» **Your assignment**
Skip every picture and copy only the lines from the one containing "## Round 4: Lys51Glu and Thr59Ile" to the final line of the records below.

━━ Records supplied

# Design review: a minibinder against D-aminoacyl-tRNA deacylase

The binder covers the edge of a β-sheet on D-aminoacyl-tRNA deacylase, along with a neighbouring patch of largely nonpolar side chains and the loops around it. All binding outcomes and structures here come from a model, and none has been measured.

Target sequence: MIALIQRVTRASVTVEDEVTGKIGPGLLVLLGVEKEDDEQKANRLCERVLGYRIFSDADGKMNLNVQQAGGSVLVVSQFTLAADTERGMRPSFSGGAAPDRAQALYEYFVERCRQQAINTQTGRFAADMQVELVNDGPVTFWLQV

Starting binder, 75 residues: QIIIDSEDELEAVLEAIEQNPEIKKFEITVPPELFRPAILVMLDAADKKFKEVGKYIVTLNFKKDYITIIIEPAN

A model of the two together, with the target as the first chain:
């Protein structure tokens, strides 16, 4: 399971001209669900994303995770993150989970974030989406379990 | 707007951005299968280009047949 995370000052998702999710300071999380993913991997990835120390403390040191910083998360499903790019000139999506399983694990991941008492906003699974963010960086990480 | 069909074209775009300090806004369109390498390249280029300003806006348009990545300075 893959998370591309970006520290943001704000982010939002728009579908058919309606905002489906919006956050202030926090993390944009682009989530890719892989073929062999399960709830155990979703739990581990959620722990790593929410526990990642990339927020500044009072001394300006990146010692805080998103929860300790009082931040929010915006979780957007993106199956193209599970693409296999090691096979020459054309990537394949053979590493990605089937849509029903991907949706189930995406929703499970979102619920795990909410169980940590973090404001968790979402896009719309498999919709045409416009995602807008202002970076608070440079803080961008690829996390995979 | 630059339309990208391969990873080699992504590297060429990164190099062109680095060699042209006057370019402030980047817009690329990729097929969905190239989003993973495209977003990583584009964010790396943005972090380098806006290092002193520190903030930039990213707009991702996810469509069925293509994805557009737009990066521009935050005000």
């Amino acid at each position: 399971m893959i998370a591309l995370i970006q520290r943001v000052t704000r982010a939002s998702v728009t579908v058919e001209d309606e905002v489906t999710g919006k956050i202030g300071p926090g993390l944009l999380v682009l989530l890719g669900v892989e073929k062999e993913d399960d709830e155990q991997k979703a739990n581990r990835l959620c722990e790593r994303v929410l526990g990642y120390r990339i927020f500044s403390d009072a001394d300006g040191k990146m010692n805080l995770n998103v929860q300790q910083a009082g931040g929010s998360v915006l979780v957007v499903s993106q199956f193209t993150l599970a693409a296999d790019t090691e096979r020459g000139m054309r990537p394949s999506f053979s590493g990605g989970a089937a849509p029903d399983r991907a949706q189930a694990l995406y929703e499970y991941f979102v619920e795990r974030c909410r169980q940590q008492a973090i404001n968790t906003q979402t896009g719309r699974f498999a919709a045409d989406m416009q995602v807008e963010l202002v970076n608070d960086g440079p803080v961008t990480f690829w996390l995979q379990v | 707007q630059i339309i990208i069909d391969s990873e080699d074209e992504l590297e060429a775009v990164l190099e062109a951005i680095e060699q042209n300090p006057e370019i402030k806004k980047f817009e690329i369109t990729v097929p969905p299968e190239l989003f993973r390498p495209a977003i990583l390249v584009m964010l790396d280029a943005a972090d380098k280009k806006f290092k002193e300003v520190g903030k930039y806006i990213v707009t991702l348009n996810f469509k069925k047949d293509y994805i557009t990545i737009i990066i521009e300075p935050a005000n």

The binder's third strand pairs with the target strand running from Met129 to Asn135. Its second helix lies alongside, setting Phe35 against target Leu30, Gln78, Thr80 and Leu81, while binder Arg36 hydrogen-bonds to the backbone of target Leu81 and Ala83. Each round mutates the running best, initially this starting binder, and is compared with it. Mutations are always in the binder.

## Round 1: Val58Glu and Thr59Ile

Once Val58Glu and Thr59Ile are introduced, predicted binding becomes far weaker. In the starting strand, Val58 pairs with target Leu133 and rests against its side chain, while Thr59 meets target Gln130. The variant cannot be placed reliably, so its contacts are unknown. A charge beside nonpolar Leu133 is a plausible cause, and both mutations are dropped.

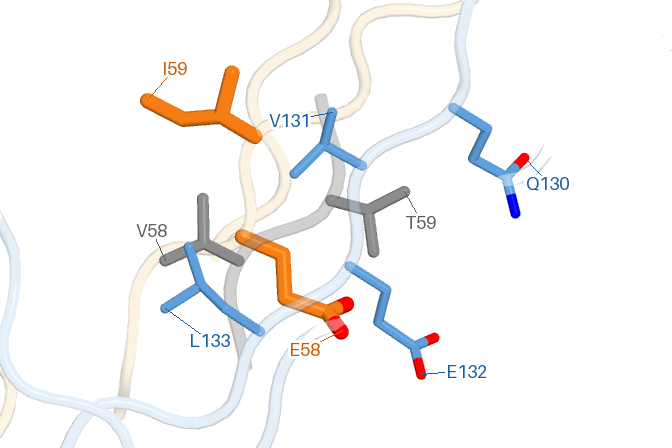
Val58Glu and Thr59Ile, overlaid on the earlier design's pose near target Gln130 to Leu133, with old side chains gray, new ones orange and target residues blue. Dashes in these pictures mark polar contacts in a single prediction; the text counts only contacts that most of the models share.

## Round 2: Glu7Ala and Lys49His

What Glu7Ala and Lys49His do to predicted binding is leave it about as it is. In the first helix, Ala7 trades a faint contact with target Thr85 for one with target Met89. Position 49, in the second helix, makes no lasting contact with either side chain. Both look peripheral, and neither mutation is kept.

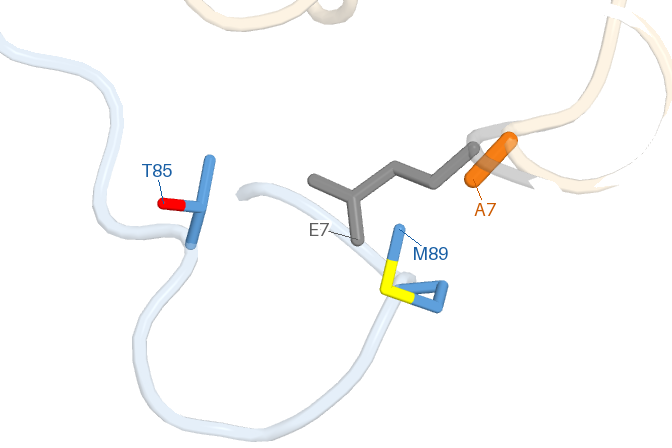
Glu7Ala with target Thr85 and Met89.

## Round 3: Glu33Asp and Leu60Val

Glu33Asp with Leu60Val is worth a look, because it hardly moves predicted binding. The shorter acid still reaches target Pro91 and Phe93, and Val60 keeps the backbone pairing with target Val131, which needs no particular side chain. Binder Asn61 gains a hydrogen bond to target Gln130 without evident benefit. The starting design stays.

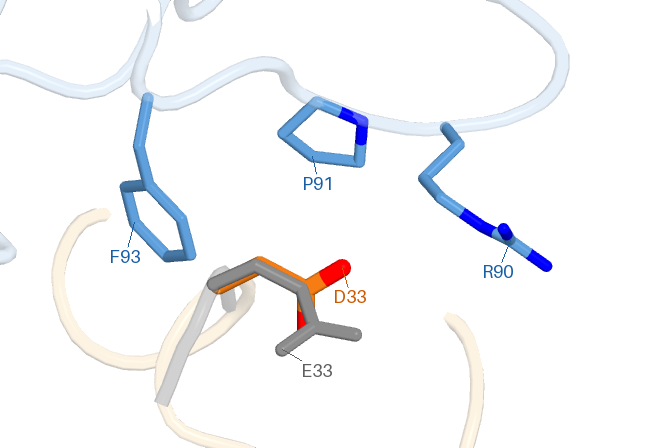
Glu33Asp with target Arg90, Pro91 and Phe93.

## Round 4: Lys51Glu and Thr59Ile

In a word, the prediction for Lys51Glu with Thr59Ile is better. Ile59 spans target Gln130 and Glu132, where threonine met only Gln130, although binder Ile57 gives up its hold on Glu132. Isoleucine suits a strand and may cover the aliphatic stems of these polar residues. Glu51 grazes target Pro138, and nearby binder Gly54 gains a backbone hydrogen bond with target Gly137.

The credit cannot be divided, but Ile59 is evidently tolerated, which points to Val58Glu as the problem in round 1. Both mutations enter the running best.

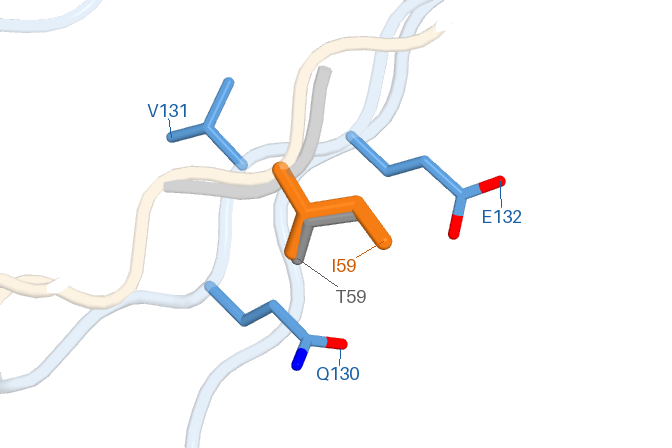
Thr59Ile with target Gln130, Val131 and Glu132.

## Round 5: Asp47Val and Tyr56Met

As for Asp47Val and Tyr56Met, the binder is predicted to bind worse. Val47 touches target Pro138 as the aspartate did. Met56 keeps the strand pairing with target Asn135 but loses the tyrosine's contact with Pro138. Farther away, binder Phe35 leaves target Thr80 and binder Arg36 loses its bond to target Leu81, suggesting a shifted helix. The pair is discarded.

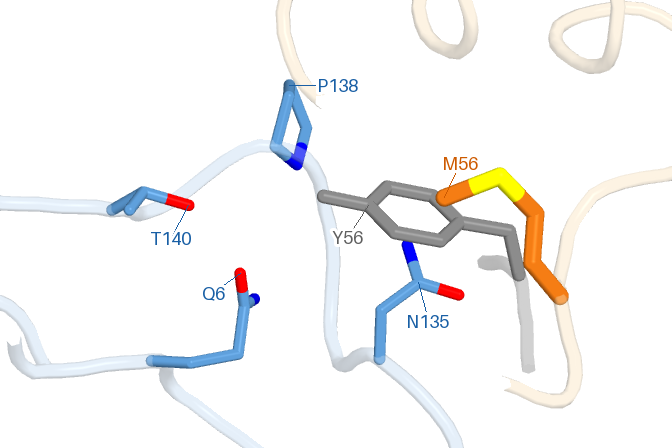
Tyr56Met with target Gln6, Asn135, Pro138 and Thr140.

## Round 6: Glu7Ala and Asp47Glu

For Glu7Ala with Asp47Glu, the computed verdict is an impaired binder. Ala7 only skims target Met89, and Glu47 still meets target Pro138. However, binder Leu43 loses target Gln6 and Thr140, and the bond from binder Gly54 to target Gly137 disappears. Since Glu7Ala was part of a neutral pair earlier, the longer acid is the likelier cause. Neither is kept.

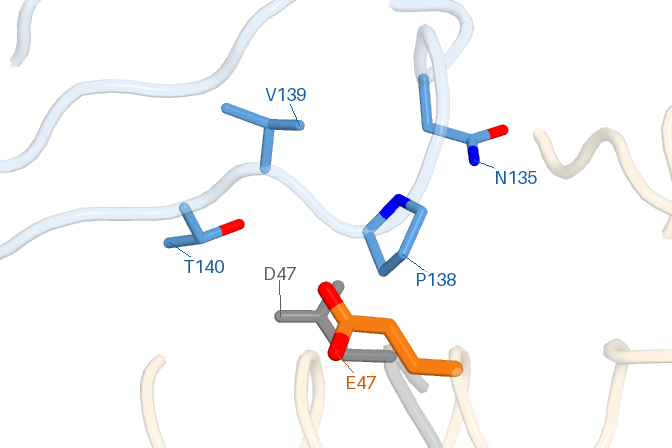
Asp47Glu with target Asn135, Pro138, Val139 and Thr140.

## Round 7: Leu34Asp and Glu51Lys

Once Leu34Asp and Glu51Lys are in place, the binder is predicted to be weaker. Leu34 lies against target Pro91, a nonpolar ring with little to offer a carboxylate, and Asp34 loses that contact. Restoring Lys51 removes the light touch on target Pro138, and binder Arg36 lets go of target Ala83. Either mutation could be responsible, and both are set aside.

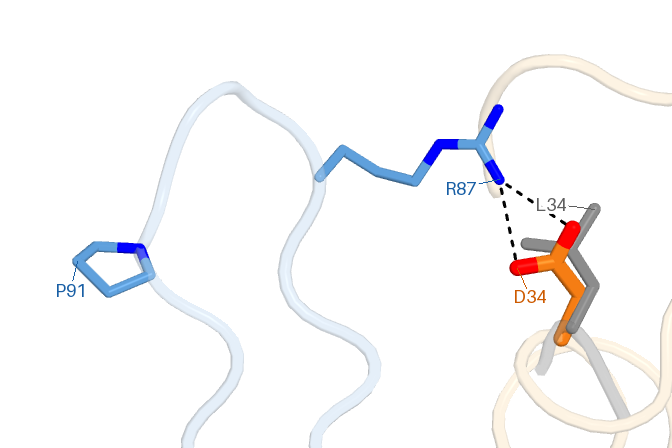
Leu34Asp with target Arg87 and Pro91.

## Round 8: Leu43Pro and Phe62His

━━━━

» **Output for this task**
## Round 4: Lys51Glu and Thr59Ile

In a word, the prediction for Lys51Glu with Thr59Ile is better. Ile59 spans target Gln130 and Glu132, where threonine met only Gln130, although binder Ile57 gives up its hold on Glu132. Isoleucine suits a strand and may cover the aliphatic stems of these polar residues. Glu51 grazes target Pro138, and nearby binder Gly54 gains a backbone hydrogen bond with target Gly137.

The credit cannot be divided, but Ile59 is evidently tolerated, which points to Val58Glu as the problem in round 1. Both mutations enter the running best.

Thr59Ile with target Gln130, Val131 and Glu132.

## Round 5: Asp47Val and Tyr56Met

As for Asp47Val and Tyr56Met, the binder is predicted to bind worse. Val47 touches target Pro138 as the aspartate did. Met56 keeps the strand pairing with target Asn135 but loses the tyrosine's contact with Pro138. Farther away, binder Phe35 leaves target Thr80 and binder Arg36 loses its bond to target Leu81, suggesting a shifted helix. The pair is discarded.

Tyr56Met with target Gln6, Asn135, Pro138 and Thr140.

## Round 6: Glu7Ala and Asp47Glu

For Glu7Ala with Asp47Glu, the computed verdict is an impaired binder. Ala7 only skims target Met89, and Glu47 still meets target Pro138. However, binder Leu43 loses target Gln6 and Thr140, and the bond from binder Gly54 to target Gly137 disappears. Since Glu7Ala was part of a neutral pair earlier, the longer acid is the likelier cause. Neither is kept.

Asp47Glu with target Asn135, Pro138, Val139 and Thr140.

## Round 7: Leu34Asp and Glu51Lys

Once Leu34Asp and Glu51Lys are in place, the binder is predicted to be weaker. Leu34 lies against target Pro91, a nonpolar ring with little to offer a carboxylate, and Asp34 loses that contact. Restoring Lys51 removes the light touch on target Pro138, and binder Arg36 lets go of target Ala83. Either mutation could be responsible, and both are set aside.

Leu34Asp with target Arg87 and Pro91.

## Round 8: Leu43Pro and Phe62His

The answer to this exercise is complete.